Recorded data
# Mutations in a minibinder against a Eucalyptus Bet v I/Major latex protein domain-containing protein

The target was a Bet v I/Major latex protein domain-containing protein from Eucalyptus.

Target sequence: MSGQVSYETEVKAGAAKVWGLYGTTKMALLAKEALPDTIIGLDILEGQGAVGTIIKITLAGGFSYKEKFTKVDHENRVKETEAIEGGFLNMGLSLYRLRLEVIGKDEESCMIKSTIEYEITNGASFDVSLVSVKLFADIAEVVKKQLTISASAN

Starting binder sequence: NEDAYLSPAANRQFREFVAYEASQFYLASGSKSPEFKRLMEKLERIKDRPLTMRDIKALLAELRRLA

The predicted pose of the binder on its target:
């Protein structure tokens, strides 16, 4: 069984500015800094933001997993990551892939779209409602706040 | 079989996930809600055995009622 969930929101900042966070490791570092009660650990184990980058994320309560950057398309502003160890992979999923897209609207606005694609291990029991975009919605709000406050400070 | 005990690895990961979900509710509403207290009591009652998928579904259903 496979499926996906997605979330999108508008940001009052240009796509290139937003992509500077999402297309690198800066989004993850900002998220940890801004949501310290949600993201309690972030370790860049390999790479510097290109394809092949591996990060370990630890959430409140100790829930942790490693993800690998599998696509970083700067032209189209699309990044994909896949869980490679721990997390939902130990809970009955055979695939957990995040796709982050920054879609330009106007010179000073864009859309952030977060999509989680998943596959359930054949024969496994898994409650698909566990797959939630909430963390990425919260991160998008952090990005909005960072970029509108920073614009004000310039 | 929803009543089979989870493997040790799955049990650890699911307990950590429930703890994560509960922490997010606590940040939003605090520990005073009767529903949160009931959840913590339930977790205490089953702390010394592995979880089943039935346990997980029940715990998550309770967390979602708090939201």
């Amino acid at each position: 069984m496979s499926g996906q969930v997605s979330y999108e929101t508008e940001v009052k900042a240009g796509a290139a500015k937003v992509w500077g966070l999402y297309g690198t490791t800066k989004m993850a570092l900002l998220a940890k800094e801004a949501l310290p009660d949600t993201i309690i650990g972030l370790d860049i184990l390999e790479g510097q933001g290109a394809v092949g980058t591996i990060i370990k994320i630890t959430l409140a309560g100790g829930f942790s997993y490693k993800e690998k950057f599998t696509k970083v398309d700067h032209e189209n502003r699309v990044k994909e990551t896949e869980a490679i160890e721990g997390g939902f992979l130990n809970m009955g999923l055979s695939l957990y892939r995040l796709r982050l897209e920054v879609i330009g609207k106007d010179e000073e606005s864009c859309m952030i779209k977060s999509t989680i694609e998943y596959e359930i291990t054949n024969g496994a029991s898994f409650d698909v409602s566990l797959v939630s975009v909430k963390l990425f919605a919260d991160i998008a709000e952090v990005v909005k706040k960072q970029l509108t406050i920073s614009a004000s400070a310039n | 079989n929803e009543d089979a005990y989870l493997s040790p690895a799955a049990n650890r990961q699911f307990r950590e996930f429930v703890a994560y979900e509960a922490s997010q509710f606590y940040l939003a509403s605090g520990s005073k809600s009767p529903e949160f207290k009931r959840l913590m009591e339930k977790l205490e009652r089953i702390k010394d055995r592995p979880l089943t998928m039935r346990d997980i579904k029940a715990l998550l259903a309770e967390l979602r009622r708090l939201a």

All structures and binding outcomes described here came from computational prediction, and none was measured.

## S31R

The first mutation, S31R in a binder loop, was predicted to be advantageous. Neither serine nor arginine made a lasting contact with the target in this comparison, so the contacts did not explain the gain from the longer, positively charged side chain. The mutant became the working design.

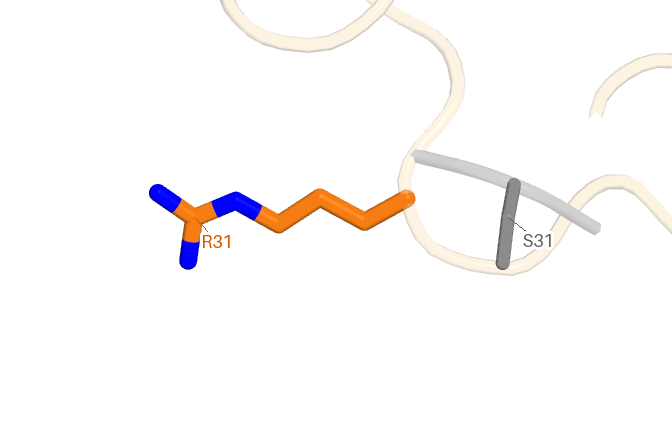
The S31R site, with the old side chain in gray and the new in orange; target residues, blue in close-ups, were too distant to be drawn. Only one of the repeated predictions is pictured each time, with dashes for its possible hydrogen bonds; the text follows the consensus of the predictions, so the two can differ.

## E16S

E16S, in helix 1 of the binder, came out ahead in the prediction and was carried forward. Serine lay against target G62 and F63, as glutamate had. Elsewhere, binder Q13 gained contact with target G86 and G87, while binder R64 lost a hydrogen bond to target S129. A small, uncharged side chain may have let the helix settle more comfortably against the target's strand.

● Task brief: What you return must match each record exactly and contain no images.

● Problem solution:
# Mutations in a minibinder against a Eucalyptus Bet v I/Major latex protein domain-containing protein

The target was a Bet v I/Major latex protein domain-containing protein from Eucalyptus.

Target sequence: MSGQVSYETEVKAGAAKVWGLYGTTKMALLAKEALPDTIIGLDILEGQGAVGTIIKITLAGGFSYKEKFTKVDHENRVKETEAIEGGFLNMGLSLYRLRLEVIGKDEESCMIKSTIEYEITNGASFDVSLVSVKLFADIAEVVKKQLTISASAN

Starting binder sequence: NEDAYLSPAANRQFREFVAYEASQFYLASGSKSPEFKRLMEKLERIKDRPLTMRDIKALLAELRRLA

The predicted pose of the binder on its target:
């Protein structure tokens, strides 16, 4: 069984500015800094933001997993990551892939779209409602706040 | 079989996930809600055995009622 969930929101900042966070490791570092009660650990184990980058994320309560950057398309502003160890992979999923897209609207606005694609291990029991975009919605709000406050400070 | 005990690895990961979900509710509403207290009591009652998928579904259903 496979499926996906997605979330999108508008940001009052240009796509290139937003992509500077999402297309690198800066989004993850900002998220940890801004949501310290949600993201309690972030370790860049390999790479510097290109394809092949591996990060370990630890959430409140100790829930942790490693993800690998599998696509970083700067032209189209699309990044994909896949869980490679721990997390939902130990809970009955055979695939957990995040796709982050920054879609330009106007010179000073864009859309952030977060999509989680998943596959359930054949024969496994898994409650698909566990797959939630909430963390990425919260991160998008952090990005909005960072970029509108920073614009004000310039 | 929803009543089979989870493997040790799955049990650890699911307990950590429930703890994560509960922490997010606590940040939003605090520990005073009767529903949160009931959840913590339930977790205490089953702390010394592995979880089943039935346990997980029940715990998550309770967390979602708090939201």
């Amino acid at each position: 069984m496979s499926g996906q969930v997605s979330y999108e929101t508008e940001v009052k900042a240009g796509a290139a500015k937003v992509w500077g966070l999402y297309g690198t490791t800066k989004m993850a570092l900002l998220a940890k800094e801004a949501l310290p009660d949600t993201i309690i650990g972030l370790d860049i184990l390999e790479g510097q933001g290109a394809v092949g980058t591996i990060i370990k994320i630890t959430l409140a309560g100790g829930f942790s997993y490693k993800e690998k950057f599998t696509k970083v398309d700067h032209e189209n502003r699309v990044k994909e990551t896949e869980a490679i160890e721990g997390g939902f992979l130990n809970m009955g999923l055979s695939l957990y892939r995040l796709r982050l897209e920054v879609i330009g609207k106007d010179e000073e606005s864009c859309m952030i779209k977060s999509t989680i694609e998943y596959e359930i291990t054949n024969g496994a029991s898994f409650d698909v409602s566990l797959v939630s975009v909430k963390l990425f919605a919260d991160i998008a709000e952090v990005v909005k706040k960072q970029l509108t406050i920073s614009a004000s400070a310039n | 079989n929803e009543d089979a005990y989870l493997s040790p690895a799955a049990n650890r990961q699911f307990r950590e996930f429930v703890a994560y979900e509960a922490s997010q509710f606590y940040l939003a509403s605090g520990s005073k809600s009767p529903e949160f207290k009931r959840l913590m009591e339930k977790l205490e009652r089953i702390k010394d055995r592995p979880l089943t998928m039935r346990d997980i579904k029940a715990l998550l259903a309770e967390l979602r009622r708090l939201a």

All structures and binding outcomes described here came from computational prediction, and none was measured.

## S31R

The first mutation, S31R in a binder loop, was predicted to be advantageous. Neither serine nor arginine made a lasting contact with the target in this comparison, so the contacts did not explain the gain from the longer, positively charged side chain. The mutant became the working design.

The S31R site, with the old side chain in gray and the new in orange; target residues, blue in close-ups, were too distant to be drawn. Only one of the repeated predictions is pictured each time, with dashes for its possible hydrogen bonds; the text follows the consensus of the predictions, so the two can differ.

## E16S

E16S, in helix 1 of the binder, came out ahead in the prediction and was carried forward. Serine lay against target G62 and F63, as glutamate had. Elsewhere, binder Q13 gained contact with target G86 and G87, while binder R64 lost a hydrogen bond to target S129. A small, uncharged side chain may have let the helix settle more comfortably against the target's strand.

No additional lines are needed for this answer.